Kehadiran kami tak terlalu mengganggu santai menjelang sore di desa Takpala. Hanya beberapa anak-anak yang menyambut gembira kehadiran kami. Sebagai tamu di desa Takpala, kami melaporkan kedatangan kami kepada bapak kepala adat. Untuk menyambut kehadiran tamu, bapak kepala adat menawarkan suguhan tari lego-lego yang merupakan tarian selamat datang kepada tamu dan bahwa kami diterima dengan baik. Untuk menggelar tarian lego-lego yang melibatkan seluruh anggota desa Takpala. Ada harga yang harus dibayarkan sebesar Rp. 1.500.000. karena kami sudah mengentahui perihal harga pertunjukan tari lego-lago, maka kami sepakat untuk menyaksikan tarian lego-lego.

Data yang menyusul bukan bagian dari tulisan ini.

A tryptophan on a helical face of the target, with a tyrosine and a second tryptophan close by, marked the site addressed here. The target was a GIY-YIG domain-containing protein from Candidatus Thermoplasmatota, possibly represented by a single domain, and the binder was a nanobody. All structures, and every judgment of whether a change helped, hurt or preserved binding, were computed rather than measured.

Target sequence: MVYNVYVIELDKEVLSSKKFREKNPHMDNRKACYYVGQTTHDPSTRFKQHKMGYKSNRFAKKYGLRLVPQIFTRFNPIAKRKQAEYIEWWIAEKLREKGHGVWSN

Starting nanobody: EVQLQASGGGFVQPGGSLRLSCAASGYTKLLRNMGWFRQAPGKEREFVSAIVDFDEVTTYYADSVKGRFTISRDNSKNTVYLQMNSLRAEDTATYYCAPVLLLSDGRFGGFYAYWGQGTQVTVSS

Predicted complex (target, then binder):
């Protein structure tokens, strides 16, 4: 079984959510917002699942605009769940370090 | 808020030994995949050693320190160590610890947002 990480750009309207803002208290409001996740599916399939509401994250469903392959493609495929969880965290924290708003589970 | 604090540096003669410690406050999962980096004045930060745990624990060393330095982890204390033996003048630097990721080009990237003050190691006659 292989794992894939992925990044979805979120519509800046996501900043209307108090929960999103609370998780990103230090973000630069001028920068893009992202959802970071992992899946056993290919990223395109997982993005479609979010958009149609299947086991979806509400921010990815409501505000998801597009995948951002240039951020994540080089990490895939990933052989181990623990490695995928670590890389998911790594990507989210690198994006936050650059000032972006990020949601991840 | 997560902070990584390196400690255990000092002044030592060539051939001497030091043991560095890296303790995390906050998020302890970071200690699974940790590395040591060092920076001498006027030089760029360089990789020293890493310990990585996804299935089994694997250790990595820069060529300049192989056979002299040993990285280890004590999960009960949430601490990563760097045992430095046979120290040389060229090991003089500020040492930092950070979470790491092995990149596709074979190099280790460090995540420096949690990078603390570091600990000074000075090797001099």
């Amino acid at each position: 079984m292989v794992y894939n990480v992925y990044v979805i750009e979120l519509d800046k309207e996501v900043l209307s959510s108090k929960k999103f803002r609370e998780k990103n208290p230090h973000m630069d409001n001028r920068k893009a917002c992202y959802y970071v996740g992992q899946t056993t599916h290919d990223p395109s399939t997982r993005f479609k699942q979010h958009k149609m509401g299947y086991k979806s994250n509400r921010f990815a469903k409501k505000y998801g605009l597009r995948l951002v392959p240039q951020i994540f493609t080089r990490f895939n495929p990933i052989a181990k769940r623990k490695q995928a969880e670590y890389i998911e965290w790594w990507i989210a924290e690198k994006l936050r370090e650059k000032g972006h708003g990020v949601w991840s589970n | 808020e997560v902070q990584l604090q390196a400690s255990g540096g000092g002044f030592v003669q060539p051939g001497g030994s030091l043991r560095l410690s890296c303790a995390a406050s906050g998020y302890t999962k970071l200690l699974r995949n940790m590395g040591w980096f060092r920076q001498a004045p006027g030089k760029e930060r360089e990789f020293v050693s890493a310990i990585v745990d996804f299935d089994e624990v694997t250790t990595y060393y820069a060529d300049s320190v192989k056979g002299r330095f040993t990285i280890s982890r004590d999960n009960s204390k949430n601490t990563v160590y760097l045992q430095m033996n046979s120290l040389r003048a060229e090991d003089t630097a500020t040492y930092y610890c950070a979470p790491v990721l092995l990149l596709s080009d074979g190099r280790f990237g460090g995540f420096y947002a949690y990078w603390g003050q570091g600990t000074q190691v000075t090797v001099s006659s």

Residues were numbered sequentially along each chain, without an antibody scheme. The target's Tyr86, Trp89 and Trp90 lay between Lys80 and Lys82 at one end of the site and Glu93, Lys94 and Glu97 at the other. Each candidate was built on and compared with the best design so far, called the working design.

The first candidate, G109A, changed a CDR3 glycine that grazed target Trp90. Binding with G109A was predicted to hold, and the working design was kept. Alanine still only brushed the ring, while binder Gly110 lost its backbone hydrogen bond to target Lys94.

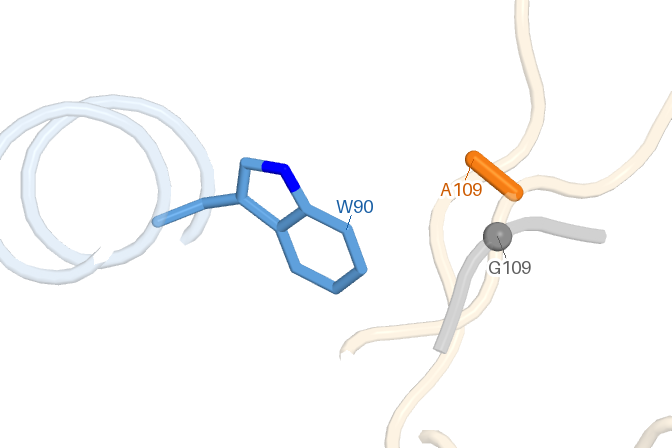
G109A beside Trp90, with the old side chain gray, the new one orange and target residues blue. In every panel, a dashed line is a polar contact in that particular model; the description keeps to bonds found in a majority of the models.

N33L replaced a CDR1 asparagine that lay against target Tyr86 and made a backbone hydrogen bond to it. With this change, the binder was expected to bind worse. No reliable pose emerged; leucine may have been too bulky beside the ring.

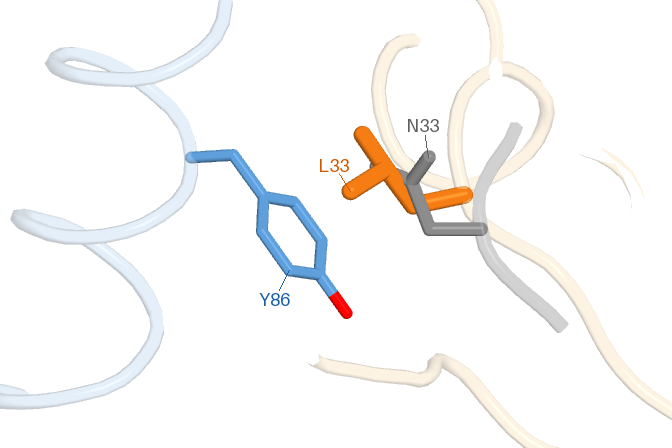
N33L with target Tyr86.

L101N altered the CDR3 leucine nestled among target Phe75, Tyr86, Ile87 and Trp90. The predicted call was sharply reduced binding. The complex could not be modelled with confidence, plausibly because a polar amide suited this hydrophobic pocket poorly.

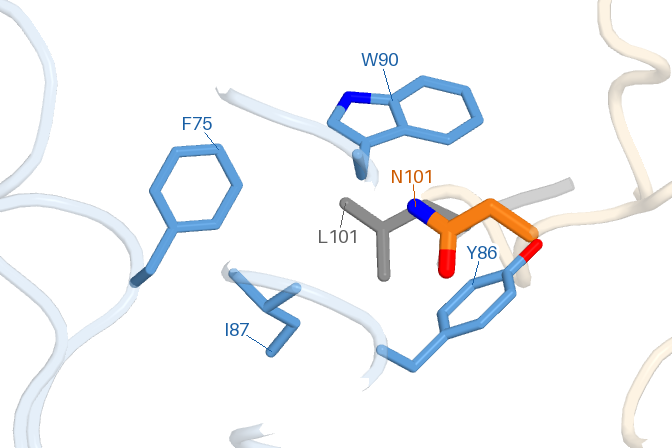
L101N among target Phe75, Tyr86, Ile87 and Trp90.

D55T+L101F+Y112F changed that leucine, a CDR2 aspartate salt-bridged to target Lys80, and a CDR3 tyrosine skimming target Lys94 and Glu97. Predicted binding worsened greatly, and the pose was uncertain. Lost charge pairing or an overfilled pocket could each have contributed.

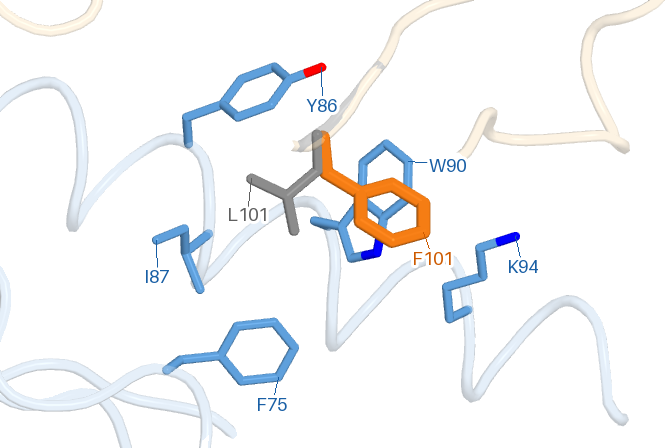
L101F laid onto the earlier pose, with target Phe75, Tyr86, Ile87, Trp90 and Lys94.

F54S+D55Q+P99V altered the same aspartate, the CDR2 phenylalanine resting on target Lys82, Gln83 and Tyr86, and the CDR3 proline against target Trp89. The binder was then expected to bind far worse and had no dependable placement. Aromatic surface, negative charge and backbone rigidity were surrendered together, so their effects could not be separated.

Bersegeralah anggota desa Takpala bersiap dan bersalin pakaian mempersiapkan tarian lego-lego, beberapa dari kami di ajak untuk turut dalam tarian, tentu saja kesempatan ini kami terima dengan gembira hati. Aku dan Bing langsung menuju halaman belakan sebuah rumah untuk menggunakan sarung tenun, dan melepas baju yang kami kenakan. Jadilah kami bersarung dan bergelang kaki serta membawa tas keranjang sirih siap untuk menari lego-lego.

DSC02502

Seluruh masyarakat yang telah bergati kostum bersiap di tengah lapangan, yang telah diletakkan moko di atas sebuah altar batu. Seluruh penari membuat lingkarang mengelilingi altar, lingkaran yang tak terputus, seperti spiral obat nyamuk bakar. Setiap wanita saling merangkul di pinggang mengeratkan lingkaran, dan para pria yang ada di antara wanita merangkul di bahu tidak melepaskan ikatan lingkaran. Sungguh suatu sambutan yang sangat hangat yang kami terima.

DSC02486

Gemerincing gelang kaki melatari dari hentakan wanita yang bergerak pelan mengelilingi altar dan Nyanyian pujian disenandungkan dalam bahasa local suku Abui yang di nyanyikan bersama, kepala adat dalam pakaian lengkap seorang pejuang merapalkan pujiannya dan anggota lainnya menyerukan secara bersama-sama. Saya tidak mengerti apa yang di senandungkan, karena konsentrasi saya lebih pada gerakan kaki yang harus di seragamkan. Sebenarnya gerakannya sederhana, tapi karena saya termasuk orang yang tidak pandai menari, gerakan sederhana saja seperti sulit di ikuti. Menari sambil berputar perlahan dan menjelang akhir gerakannya semakin cepat, dan sayapun semakin kacau. Walau saya kerepotan mengikuti gerakan tari lego-lego tapi tak merusak harmoni gerakan yang terus berlangsung ….tapi ribet sendiri hati senang.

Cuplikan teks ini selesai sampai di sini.